那篇文章我在銀都機構60週年的紀念專欄上看到過,文中說,當年導演李萍倩把《禁婚記》劇本交到她手裡的時候,她完全懵了,內心忐忑不安。

《禁婚記》海報(資料圖片)

《禁婚記》講的是一個小家庭的喜劇,夏夢扮演的是一名叫霞芝的少婦角色。少女扮少婦,未婚演已婚,這對夏夢來說無異綆短汲深,爲此誠惶誠恐。但她絕不認輸,爲了揣摹角色,花了幾天時間仔細研究整部電影的題旨、每個人物的性格、情節發展的脈絡,還買了多本關於婦女問題的書來惡補。爲了彌補小家庭主婦生活經驗的欠缺,又特意到結婚不久的親戚家去訪談詢問、觀察體驗,瞭解新婚夫婦的生活點滴。功夫不負有心人,年少的夏夢演活了片中妻子的角色,該片一舉獲得當年華語港片票房冠軍,並蜚聲新加坡、泰國和越南等國。夏夢一炮而紅。

與陳一奇一樣感受很深的是老演員李嬙。李嬙年逾八旬,鶴髮紅顏,性格爽朗。她坐我身旁,對我說:“當年我與夏夢多有合作,非常愉快。”

在1961年上映的越劇電影《王老虎搶親》中,李嬙飾演女主王秀英,夏夢反串小生周文賓,她倆形象靚、演技好,電影一上映立即引起轟動。

《王老虎搶親》劇照

李嬙還與夏夢一起合作拍攝了越劇電影《三看御妹劉金定》,當年曾與夏夢等人專程赴上海,向上海越劇團學習越劇技巧。李嬙道:“我們幾個人對越劇都是外行,從沒有正規學過,我們從基本功開始學,每天壓腿、下腰、踢腿,一天下來累得要命,渾身軟綿綿,骨頭像散了架一樣。

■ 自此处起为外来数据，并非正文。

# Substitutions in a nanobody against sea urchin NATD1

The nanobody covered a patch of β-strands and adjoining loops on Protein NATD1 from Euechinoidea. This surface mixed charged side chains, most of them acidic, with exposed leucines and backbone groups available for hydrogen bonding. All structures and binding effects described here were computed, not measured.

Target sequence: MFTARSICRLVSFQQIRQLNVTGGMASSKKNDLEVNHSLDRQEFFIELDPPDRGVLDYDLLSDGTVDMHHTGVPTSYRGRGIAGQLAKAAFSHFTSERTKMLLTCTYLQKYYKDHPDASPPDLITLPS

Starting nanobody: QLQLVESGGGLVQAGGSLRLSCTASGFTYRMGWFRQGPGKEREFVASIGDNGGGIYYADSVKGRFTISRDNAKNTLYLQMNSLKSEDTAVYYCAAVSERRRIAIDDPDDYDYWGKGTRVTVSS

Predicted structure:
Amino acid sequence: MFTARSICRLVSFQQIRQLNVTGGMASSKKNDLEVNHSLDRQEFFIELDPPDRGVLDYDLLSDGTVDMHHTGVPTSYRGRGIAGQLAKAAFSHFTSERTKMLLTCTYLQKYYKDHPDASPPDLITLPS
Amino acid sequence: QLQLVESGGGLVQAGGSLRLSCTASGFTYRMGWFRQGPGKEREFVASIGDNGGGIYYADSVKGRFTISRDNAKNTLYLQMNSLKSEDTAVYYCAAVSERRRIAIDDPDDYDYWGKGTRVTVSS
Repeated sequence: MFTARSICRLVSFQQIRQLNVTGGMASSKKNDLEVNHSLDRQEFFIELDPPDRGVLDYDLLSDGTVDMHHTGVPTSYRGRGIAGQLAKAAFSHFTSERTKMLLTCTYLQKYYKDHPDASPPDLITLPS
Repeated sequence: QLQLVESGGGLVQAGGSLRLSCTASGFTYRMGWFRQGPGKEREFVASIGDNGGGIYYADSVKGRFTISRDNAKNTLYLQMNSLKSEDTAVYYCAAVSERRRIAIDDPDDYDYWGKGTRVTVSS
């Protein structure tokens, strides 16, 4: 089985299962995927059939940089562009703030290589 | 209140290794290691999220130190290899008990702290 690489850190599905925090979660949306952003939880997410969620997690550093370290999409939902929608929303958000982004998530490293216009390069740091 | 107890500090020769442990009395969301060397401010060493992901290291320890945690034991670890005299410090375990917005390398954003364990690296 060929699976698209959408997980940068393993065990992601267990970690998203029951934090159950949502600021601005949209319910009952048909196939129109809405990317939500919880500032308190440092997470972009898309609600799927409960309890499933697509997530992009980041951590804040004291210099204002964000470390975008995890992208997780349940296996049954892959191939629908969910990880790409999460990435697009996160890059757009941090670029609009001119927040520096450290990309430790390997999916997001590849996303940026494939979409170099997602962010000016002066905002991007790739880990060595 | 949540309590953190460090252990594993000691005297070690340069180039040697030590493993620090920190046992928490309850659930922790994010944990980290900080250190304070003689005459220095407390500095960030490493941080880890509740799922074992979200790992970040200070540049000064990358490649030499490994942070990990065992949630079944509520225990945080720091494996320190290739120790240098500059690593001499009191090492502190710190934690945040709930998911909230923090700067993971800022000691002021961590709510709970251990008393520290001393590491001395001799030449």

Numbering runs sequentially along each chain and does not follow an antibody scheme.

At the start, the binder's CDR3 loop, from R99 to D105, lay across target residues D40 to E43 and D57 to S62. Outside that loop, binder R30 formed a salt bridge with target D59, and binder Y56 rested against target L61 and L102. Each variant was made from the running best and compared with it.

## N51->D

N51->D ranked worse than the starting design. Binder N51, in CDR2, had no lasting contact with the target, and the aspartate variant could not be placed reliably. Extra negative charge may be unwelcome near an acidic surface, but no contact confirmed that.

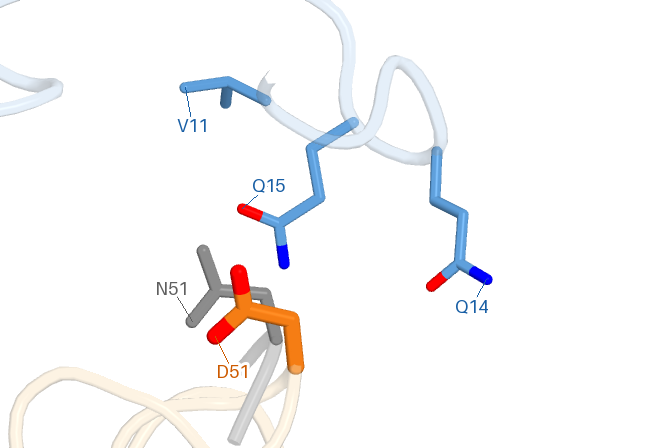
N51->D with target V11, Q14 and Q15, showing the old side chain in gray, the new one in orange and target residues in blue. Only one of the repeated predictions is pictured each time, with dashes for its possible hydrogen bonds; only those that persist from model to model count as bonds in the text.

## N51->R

夏夢那時不單在香港有名,在內地也很出名,是名演員了,但她在練習過程中,絲毫不放鬆,別人做多少下動作,她也要做足,絕不以自己的名氣而自傲。”

正是這樣放下名做好自己、沉下心打磨自己、鑽進去揣摩角色,夏夢的演技迅速提升,日趨爐火純青。有評論說“她所呈現出鬆弛、凝鍊、樸實自然的表演風格,就如優質絲線用心織就的一匹上好錦鍛,美貌反倒成了錦上添花。”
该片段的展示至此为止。